_ACTIVITY_. Only the lines below starting at the one containing "structure tokens, strides" and ending at the one containing "Analyst: Binder helices" belong in the answer, each copied exactly.

_SOURCE MATERIAL_.
■ ■ ■ ■ ■

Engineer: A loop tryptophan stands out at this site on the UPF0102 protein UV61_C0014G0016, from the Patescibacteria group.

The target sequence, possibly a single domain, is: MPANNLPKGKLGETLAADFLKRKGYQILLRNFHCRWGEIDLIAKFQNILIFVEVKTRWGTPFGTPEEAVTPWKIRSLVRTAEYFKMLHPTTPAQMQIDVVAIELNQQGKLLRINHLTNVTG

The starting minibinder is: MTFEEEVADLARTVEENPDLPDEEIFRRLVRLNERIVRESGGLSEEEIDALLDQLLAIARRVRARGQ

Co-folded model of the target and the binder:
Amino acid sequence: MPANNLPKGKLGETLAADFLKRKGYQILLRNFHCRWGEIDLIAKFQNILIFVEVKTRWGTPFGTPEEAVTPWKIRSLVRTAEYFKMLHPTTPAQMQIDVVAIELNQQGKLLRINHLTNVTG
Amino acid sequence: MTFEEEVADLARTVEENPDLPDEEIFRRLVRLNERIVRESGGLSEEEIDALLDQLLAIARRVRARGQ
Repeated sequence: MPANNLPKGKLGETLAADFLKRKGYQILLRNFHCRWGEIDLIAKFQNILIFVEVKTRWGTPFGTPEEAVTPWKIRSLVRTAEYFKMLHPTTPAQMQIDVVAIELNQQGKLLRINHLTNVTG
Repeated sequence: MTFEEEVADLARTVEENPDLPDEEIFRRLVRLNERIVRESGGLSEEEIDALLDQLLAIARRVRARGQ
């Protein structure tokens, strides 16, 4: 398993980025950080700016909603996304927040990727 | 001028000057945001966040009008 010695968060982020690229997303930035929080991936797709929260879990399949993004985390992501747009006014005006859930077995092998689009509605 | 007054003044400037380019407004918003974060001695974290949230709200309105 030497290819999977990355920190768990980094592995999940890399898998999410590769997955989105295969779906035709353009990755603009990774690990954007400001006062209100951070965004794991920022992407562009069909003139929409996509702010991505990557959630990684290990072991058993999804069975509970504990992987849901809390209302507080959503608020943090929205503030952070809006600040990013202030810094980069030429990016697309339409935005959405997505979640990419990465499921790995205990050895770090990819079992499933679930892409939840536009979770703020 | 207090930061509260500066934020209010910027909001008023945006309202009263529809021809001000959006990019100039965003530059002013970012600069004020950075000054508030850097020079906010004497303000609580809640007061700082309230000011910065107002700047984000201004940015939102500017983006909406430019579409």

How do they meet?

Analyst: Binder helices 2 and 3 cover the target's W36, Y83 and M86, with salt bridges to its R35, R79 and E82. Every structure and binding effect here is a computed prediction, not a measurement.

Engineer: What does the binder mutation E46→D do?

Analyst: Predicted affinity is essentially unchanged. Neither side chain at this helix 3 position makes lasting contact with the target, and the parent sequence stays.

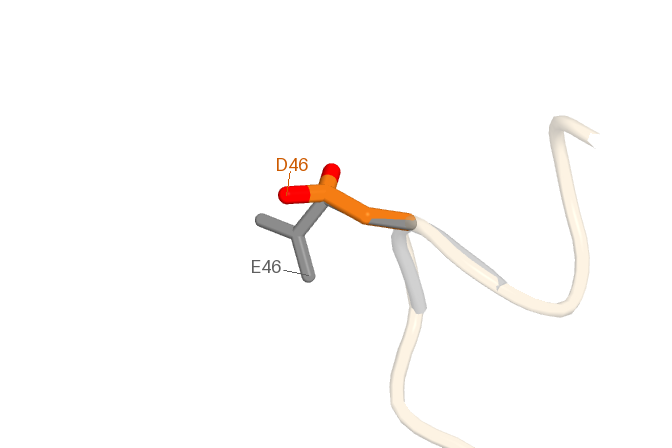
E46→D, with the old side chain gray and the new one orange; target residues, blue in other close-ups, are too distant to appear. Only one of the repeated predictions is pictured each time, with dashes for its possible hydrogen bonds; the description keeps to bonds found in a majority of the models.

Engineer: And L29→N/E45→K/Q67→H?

■ ■ ■ ■ ■

_RESULT FOR THIS EXERCISE_.
């Protein structure tokens, strides 16, 4: 398993980025950080700016909603996304927040990727 | 001028000057945001966040009008 010695968060982020690229997303930035929080991936797709929260879990399949993004985390992501747009006014005006859930077995092998689009509605 | 007054003044400037380019407004918003974060001695974290949230709200309105 030497290819999977990355920190768990980094592995999940890399898998999410590769997955989105295969779906035709353009990755603009990774690990954007400001006062209100951070965004794991920022992407562009069909003139929409996509702010991505990557959630990684290990072991058993999804069975509970504990992987849901809390209302507080959503608020943090929205503030952070809006600040990013202030810094980069030429990016697309339409935005959405997505979640990419990465499921790995205990050895770090990819079992499933679930892409939840536009979770703020 | 207090930061509260500066934020209010910027909001008023945006309202009263529809021809001000959006990019100039965003530059002013970012600069004020950075000054508030850097020079906010004497303000609580809640007061700082309230000011910065107002700047984000201004940015939102500017983006909406430019579409």

How do they meet?

Analyst: Binder helices 2 and 3 cover the target's W36, Y83 and M86, with salt bridges to its R35, R79 and E82. Every structure and binding effect here is a computed prediction, not a measurement.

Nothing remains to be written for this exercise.